Relatieve competentie Als de absolute competentie bekend is, dan moet worden gekeken in welke
plaats men de zaak aanhangig moet maken. De hoofdregel staat in art. 99 lid 1 Rv. In
dagvaardingsprocedures is bevoegd de rechter van de woonplaats van gedaagde, tenzij de wet anders
bepaalt. Heeft de gedaagde geen bekende woonplaats in Nederland, dan is de rechter van zijn werkelijke
verblijfplaats bevoegd (aldus lid 2). Er zijn uitzonderingen op de hoofdregel. Deze uitzonderingen staan
opgesomd in art. 100-110 Rv. (onrechtmatige daad art. 102. Je weet alleen niet waar de daad heeft
plaatsgevonden. We gaan uit van de woonplaats van gedaagde).
, De hoofdregel is dat de rechter bevoegd is in de woonplaats van de gedaagde. De gedaagde
heeft het hoofdkantoor in Woerden (artikel 1:10 lid 1 BW). Woerden valt onder de gemeente
Utrecht. Volgens art. 7 Wet op de rechterlijke indeling valt Utrecht onder Midden-Nederland.
Artikel 1 sub e Besluit zittingsplaatsen gerechten geeft aan dat de rechtbanken die onder Midden-
Nederland vallen de volgende zijn: Almere, Amersfoort, Lelystad en Utrecht.
Opdracht 2
a. Schets het verloop van de ongecompliceerde dagvaardingsprocedure.

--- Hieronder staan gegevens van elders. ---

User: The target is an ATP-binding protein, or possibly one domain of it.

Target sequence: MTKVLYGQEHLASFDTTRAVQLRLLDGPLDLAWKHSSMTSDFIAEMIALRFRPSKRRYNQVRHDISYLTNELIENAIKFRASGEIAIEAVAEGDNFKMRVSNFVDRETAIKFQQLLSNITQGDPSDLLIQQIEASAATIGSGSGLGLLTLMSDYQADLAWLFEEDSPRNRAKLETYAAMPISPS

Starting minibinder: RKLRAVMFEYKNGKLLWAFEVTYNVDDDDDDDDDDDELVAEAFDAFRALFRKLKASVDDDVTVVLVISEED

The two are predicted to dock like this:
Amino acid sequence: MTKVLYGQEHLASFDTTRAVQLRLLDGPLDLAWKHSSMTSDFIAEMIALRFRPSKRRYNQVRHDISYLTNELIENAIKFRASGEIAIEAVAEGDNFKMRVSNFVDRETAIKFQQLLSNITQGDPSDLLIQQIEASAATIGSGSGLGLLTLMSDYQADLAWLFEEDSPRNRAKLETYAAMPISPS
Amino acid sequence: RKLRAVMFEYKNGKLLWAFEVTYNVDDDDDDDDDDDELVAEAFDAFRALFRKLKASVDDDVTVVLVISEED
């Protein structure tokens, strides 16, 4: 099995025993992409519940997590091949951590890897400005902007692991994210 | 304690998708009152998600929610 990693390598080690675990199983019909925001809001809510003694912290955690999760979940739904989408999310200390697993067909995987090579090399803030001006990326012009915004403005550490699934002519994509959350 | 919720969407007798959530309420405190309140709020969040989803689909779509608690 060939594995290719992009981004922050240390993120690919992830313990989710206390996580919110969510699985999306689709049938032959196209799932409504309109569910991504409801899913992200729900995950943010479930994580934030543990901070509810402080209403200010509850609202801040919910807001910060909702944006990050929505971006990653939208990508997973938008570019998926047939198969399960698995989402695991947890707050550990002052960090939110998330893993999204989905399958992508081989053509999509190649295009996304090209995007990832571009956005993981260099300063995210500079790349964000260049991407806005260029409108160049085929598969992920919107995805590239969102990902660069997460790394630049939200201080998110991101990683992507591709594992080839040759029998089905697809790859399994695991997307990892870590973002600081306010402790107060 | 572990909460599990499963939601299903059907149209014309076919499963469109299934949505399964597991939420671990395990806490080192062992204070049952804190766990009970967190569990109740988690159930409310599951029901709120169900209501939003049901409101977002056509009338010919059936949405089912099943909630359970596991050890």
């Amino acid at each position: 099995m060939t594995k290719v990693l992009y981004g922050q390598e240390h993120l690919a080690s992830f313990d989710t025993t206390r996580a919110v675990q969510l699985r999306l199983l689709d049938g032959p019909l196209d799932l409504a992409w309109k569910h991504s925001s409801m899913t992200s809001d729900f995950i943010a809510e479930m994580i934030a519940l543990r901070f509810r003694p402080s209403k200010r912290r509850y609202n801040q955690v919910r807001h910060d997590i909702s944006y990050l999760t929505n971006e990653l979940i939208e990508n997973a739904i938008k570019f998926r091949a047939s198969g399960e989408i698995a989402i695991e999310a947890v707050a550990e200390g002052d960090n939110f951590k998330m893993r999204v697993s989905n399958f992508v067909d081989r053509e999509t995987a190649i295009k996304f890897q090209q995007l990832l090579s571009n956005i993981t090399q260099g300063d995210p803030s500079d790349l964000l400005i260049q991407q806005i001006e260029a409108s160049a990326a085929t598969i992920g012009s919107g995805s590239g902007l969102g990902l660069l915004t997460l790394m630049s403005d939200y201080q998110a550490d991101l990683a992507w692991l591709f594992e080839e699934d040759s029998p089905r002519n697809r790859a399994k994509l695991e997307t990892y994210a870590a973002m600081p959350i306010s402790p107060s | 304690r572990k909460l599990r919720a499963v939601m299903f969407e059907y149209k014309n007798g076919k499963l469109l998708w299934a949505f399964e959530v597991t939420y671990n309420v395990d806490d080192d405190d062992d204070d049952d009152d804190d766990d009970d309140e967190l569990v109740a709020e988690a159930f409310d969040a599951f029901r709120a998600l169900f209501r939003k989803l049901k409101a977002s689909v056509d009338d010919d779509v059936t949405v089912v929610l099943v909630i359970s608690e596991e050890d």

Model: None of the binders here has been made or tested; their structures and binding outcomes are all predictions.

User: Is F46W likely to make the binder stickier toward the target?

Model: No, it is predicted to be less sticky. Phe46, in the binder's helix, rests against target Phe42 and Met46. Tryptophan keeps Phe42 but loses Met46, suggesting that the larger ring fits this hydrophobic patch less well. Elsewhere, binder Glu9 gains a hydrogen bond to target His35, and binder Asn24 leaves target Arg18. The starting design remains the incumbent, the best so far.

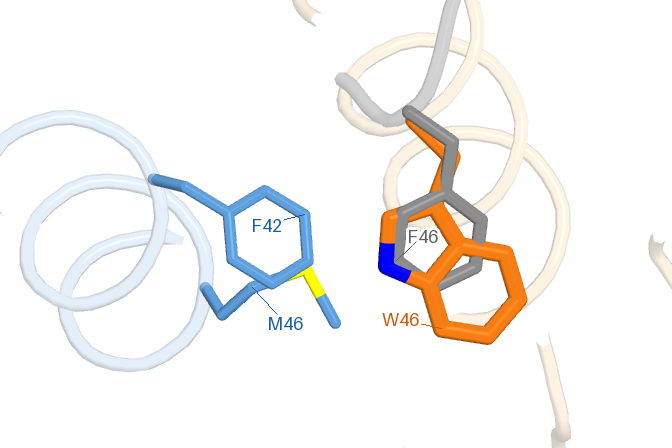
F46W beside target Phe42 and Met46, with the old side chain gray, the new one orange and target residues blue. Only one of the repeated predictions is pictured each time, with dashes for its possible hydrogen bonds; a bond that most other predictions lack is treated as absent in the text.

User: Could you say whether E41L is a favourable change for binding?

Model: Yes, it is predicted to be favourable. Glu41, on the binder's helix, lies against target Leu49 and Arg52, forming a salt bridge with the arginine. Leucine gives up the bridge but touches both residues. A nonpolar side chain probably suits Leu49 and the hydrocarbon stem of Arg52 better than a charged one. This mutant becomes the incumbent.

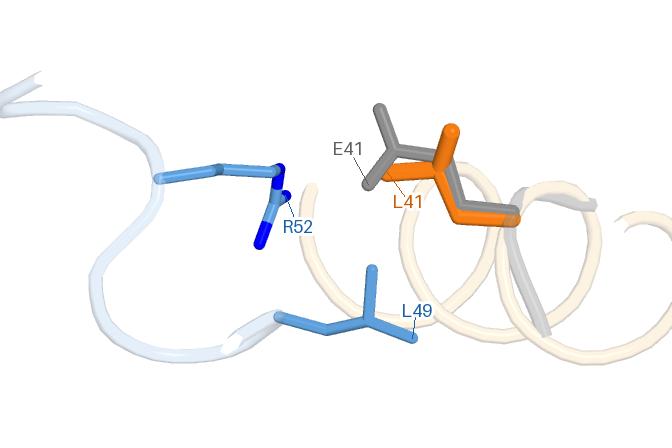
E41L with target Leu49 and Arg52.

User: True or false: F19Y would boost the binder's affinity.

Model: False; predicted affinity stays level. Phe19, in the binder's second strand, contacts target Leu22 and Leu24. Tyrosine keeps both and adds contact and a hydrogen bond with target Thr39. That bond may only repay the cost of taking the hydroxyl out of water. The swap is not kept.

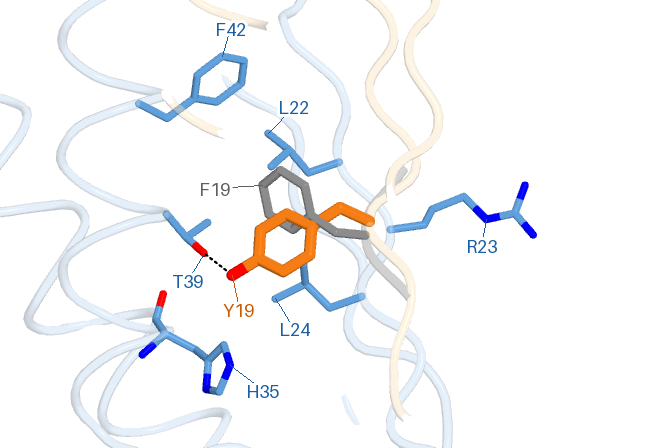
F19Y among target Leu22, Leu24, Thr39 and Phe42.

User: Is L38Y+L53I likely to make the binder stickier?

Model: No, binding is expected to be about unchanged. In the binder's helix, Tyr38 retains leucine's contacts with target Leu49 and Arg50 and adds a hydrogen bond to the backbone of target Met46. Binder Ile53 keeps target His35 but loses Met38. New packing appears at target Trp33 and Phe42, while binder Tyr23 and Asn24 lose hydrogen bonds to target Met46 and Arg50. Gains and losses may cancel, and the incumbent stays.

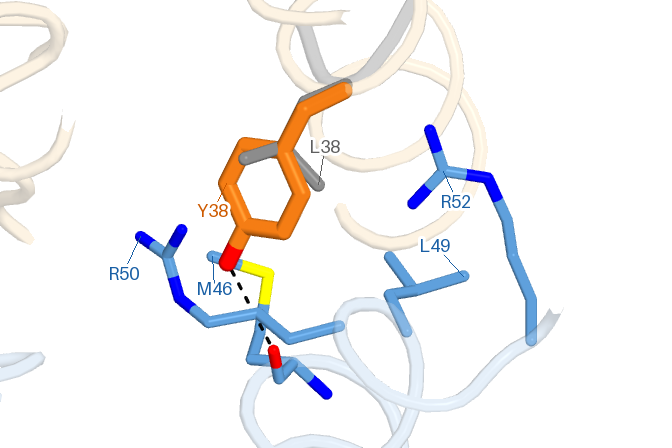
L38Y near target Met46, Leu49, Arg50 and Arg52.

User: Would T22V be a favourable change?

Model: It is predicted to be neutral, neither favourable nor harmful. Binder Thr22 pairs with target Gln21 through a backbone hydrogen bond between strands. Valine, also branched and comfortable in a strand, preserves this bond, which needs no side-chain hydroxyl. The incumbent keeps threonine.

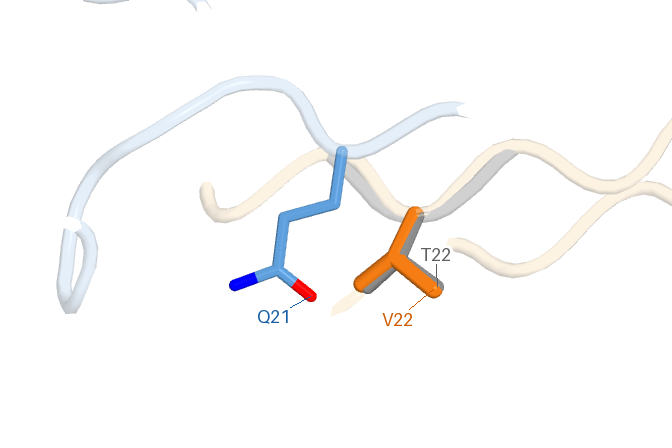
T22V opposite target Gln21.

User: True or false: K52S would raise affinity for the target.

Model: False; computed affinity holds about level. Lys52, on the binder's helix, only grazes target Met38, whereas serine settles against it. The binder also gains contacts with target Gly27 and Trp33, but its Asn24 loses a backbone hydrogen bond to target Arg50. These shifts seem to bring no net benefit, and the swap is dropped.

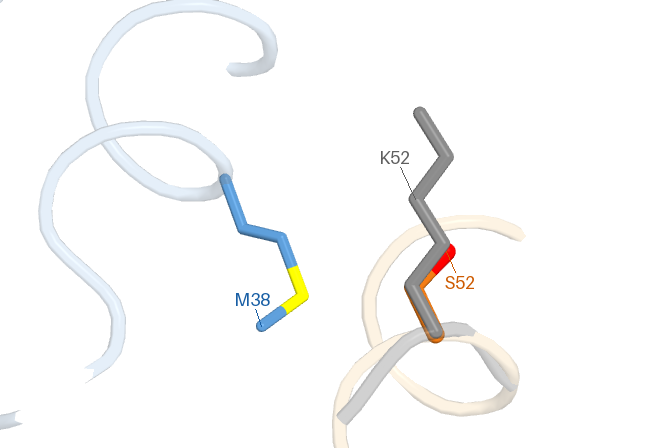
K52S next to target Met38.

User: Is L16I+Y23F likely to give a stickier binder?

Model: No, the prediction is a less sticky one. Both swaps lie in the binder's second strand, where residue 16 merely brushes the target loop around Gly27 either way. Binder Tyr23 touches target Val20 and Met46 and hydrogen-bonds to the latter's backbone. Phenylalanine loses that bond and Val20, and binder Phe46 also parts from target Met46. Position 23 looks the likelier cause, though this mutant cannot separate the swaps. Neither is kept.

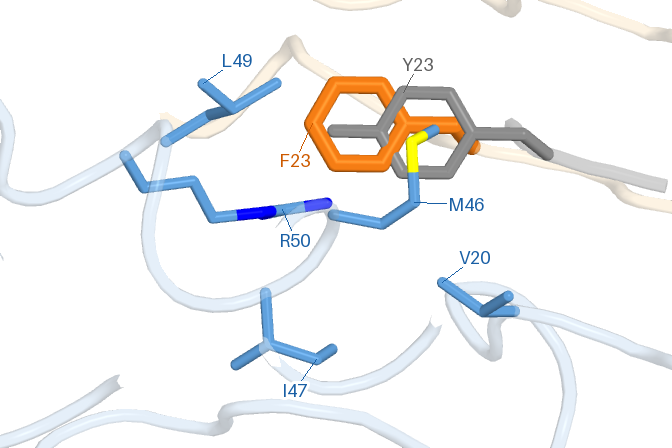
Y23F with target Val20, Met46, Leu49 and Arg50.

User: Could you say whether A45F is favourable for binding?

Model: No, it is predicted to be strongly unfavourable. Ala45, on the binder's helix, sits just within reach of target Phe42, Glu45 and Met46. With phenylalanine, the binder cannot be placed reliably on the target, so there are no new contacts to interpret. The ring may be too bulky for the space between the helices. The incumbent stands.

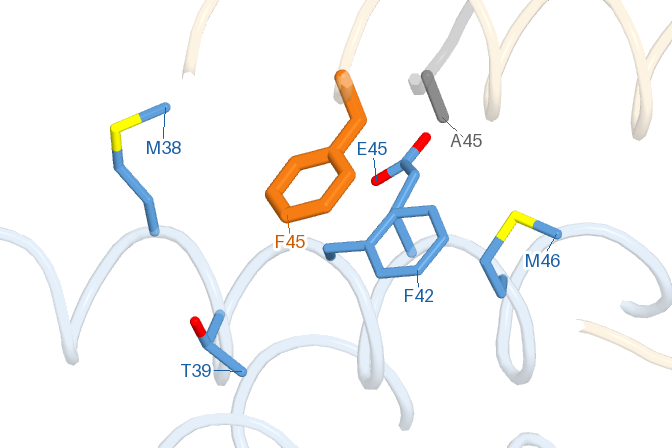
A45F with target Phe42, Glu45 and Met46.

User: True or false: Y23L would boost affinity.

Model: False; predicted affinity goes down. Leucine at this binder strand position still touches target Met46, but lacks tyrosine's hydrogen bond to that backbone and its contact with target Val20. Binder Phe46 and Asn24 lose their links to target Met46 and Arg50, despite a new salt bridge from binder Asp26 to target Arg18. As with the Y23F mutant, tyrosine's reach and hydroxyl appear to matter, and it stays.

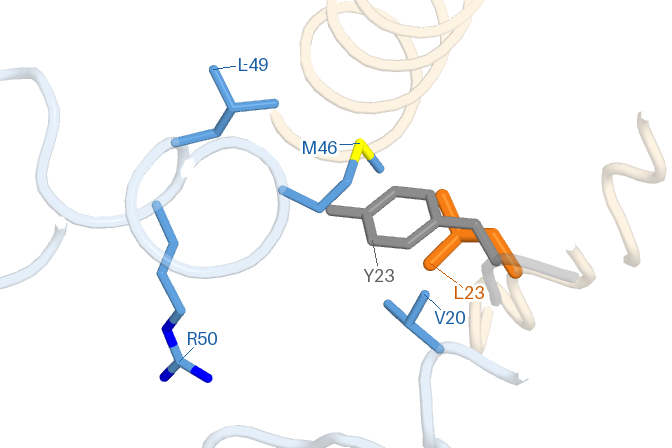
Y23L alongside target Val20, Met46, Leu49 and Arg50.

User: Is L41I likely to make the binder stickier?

1. De dagvaardingsprocedure begint met een dagvaarding. Deze dagvaarding moet door de deurwaarder
aan de gedaagde worden betekend. De dagvaarding wordt aangebracht bij de rechtbank en de zaak
wordt ingeschreven op de rol. Het aanbrengen gebeurt door de advocaat van de eiser. Waar de advocaat
van eiser op de eerste roldatum de dagvaarding op de rol moet doen inschrijven, moet gedaagde op die
eerste roldatum in het geding ‘verschijnen’. Verschijnen betekent in zaken bij de civiele kamer van de
rechtbank dat gedaagde schriftelijk of digitaal aan de rechtbank laat weten wie namens hem als advocaat
in de procedure zal optreden en verweer zal voeren.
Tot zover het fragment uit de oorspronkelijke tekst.